Stored data:
══════
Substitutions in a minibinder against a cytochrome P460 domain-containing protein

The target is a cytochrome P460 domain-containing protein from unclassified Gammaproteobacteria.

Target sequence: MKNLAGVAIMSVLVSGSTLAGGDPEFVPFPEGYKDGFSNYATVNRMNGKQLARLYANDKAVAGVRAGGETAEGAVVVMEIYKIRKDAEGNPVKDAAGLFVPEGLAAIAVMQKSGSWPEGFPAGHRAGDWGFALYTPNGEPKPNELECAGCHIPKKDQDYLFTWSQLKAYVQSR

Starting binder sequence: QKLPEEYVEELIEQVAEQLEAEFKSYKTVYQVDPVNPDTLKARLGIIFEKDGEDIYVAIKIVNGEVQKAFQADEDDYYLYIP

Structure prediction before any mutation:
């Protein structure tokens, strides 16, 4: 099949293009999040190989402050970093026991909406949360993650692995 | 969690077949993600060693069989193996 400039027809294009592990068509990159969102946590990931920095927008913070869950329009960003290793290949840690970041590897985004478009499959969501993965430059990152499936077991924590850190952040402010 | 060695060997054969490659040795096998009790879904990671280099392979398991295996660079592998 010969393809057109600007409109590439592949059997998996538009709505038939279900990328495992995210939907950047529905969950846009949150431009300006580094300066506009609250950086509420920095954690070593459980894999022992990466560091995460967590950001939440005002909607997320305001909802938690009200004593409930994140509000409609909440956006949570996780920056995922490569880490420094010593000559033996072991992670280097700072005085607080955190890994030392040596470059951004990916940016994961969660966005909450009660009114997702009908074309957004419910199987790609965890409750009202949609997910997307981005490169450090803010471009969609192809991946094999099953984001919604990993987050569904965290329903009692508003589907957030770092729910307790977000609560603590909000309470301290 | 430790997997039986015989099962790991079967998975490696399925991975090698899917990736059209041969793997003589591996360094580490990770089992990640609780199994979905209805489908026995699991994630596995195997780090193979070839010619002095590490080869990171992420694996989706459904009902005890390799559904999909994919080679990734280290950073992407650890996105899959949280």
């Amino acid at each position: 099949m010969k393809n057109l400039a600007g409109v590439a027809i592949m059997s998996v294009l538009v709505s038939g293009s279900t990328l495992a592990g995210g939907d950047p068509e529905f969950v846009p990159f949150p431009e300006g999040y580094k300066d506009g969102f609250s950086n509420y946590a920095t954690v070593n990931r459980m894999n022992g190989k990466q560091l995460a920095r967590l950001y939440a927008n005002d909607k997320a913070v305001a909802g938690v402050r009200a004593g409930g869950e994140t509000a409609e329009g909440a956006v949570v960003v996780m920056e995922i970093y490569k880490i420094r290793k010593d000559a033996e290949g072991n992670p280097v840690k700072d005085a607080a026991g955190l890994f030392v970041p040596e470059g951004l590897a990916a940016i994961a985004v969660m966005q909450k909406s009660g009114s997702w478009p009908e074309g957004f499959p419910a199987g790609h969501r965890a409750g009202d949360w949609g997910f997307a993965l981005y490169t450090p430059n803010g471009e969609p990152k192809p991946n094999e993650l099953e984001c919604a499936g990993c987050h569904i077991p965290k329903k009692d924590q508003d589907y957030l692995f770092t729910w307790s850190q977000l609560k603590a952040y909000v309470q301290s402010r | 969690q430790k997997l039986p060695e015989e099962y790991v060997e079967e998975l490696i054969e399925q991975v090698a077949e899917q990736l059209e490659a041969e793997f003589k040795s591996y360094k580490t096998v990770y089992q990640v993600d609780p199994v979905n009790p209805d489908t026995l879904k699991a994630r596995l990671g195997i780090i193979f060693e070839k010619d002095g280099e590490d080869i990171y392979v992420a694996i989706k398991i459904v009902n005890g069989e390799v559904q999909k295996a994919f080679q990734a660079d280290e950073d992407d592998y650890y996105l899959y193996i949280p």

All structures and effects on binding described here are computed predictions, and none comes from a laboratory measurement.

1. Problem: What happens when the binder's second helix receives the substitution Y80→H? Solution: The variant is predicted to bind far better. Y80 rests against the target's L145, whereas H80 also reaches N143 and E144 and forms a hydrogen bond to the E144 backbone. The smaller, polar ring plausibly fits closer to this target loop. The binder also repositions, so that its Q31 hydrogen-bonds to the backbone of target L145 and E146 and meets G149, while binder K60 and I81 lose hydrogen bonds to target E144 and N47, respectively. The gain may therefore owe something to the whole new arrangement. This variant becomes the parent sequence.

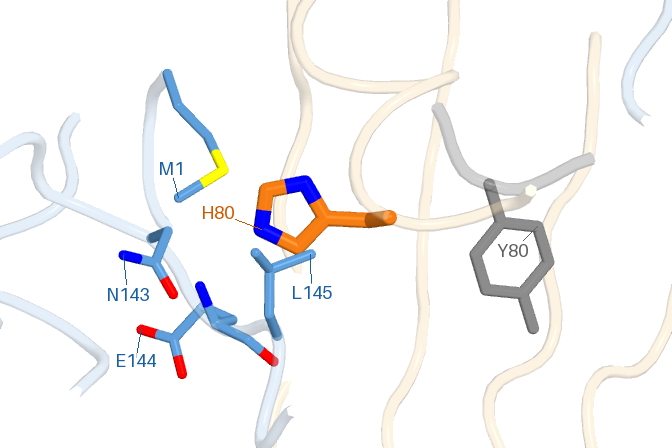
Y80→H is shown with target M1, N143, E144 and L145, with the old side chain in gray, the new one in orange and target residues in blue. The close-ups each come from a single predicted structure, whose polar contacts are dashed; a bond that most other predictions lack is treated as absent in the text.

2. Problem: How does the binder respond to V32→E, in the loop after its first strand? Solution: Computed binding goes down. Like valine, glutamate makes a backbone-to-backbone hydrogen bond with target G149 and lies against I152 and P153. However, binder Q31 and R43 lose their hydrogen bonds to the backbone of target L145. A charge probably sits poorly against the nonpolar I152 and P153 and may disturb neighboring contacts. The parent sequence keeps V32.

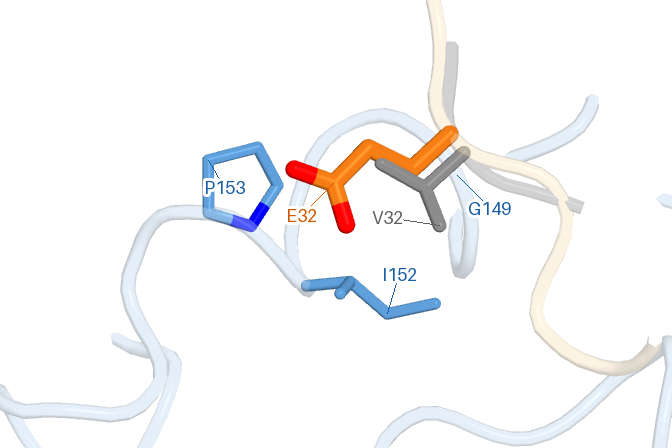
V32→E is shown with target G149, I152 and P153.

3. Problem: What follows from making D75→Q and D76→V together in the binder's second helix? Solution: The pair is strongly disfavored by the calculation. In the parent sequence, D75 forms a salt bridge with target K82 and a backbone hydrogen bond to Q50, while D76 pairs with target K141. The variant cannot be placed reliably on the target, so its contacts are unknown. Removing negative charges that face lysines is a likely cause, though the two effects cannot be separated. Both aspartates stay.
══════
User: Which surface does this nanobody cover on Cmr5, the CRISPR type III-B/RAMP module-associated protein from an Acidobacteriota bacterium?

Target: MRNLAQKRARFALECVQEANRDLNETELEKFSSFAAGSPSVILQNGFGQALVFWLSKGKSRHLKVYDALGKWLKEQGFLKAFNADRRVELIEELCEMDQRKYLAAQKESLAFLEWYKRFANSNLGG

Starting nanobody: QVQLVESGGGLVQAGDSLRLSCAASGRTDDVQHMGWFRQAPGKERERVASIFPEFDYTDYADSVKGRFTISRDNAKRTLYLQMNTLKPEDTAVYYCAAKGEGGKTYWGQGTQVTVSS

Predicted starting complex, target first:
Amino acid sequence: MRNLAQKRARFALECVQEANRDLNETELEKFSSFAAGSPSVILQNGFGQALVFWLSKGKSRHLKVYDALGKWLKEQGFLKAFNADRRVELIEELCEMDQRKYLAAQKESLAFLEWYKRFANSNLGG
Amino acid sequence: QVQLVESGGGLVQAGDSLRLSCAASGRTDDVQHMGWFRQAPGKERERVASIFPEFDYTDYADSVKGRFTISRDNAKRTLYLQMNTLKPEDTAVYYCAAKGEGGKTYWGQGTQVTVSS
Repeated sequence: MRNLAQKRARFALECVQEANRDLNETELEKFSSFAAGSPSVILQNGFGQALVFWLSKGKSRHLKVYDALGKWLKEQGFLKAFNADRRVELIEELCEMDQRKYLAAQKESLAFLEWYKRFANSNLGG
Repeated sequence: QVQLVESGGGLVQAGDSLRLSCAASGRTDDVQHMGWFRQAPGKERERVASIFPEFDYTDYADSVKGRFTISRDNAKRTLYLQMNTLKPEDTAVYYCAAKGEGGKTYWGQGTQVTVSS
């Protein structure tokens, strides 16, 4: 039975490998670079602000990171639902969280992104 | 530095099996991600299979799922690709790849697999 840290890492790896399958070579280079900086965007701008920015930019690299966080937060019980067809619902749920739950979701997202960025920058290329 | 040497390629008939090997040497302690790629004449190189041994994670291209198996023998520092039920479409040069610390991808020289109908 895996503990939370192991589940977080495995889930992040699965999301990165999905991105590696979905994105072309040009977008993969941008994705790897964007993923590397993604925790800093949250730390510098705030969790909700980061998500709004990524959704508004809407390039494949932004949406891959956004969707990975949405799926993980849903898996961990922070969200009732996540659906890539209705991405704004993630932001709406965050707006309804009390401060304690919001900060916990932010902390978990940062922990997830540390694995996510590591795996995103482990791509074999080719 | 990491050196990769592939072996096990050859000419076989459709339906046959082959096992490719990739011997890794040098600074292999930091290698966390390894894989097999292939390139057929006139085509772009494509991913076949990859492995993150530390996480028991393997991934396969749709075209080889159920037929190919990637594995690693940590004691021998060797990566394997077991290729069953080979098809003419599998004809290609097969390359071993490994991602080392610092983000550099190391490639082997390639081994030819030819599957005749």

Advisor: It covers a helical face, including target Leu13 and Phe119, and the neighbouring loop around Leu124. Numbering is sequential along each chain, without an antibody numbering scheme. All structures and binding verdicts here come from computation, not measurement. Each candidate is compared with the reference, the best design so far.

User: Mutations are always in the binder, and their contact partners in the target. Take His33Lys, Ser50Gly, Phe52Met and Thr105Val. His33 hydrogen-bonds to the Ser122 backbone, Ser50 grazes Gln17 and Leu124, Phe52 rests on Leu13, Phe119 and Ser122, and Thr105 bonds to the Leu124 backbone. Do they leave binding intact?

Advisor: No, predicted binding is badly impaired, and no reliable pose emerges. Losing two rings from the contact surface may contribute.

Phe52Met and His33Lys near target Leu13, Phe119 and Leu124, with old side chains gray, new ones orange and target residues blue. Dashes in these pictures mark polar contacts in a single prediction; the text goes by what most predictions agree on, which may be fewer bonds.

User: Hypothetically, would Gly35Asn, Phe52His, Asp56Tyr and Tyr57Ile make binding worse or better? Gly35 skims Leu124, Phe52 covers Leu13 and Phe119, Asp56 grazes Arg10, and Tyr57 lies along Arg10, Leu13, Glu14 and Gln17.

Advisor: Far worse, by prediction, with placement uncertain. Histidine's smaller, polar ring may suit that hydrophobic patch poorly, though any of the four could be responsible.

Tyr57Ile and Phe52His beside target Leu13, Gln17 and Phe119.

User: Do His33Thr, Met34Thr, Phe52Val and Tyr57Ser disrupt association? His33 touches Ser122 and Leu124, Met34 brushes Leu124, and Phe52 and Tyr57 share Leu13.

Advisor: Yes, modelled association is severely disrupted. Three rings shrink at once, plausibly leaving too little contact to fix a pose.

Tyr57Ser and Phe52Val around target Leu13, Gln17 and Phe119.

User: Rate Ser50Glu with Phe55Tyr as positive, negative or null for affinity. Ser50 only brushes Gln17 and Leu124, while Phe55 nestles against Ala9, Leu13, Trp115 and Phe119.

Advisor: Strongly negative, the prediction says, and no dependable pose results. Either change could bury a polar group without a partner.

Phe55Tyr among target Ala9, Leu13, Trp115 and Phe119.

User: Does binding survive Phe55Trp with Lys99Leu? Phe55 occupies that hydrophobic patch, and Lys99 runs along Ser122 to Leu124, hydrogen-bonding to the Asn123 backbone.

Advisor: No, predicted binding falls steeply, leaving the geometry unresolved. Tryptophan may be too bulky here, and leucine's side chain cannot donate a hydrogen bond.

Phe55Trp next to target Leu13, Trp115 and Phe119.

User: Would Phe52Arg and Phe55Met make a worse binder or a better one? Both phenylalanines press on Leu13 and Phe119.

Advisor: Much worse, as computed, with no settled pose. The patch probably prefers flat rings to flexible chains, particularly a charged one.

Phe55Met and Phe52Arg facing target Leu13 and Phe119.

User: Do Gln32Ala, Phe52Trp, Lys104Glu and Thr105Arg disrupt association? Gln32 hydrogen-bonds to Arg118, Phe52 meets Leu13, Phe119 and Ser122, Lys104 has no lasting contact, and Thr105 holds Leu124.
══════
• [WHAT YOU ARE ASKED TO DO]
Work through the records above line by line and count those that hold the string "cytochrome". Give only the result.

• [OUTPUT FOR THIS EXERCISE]
2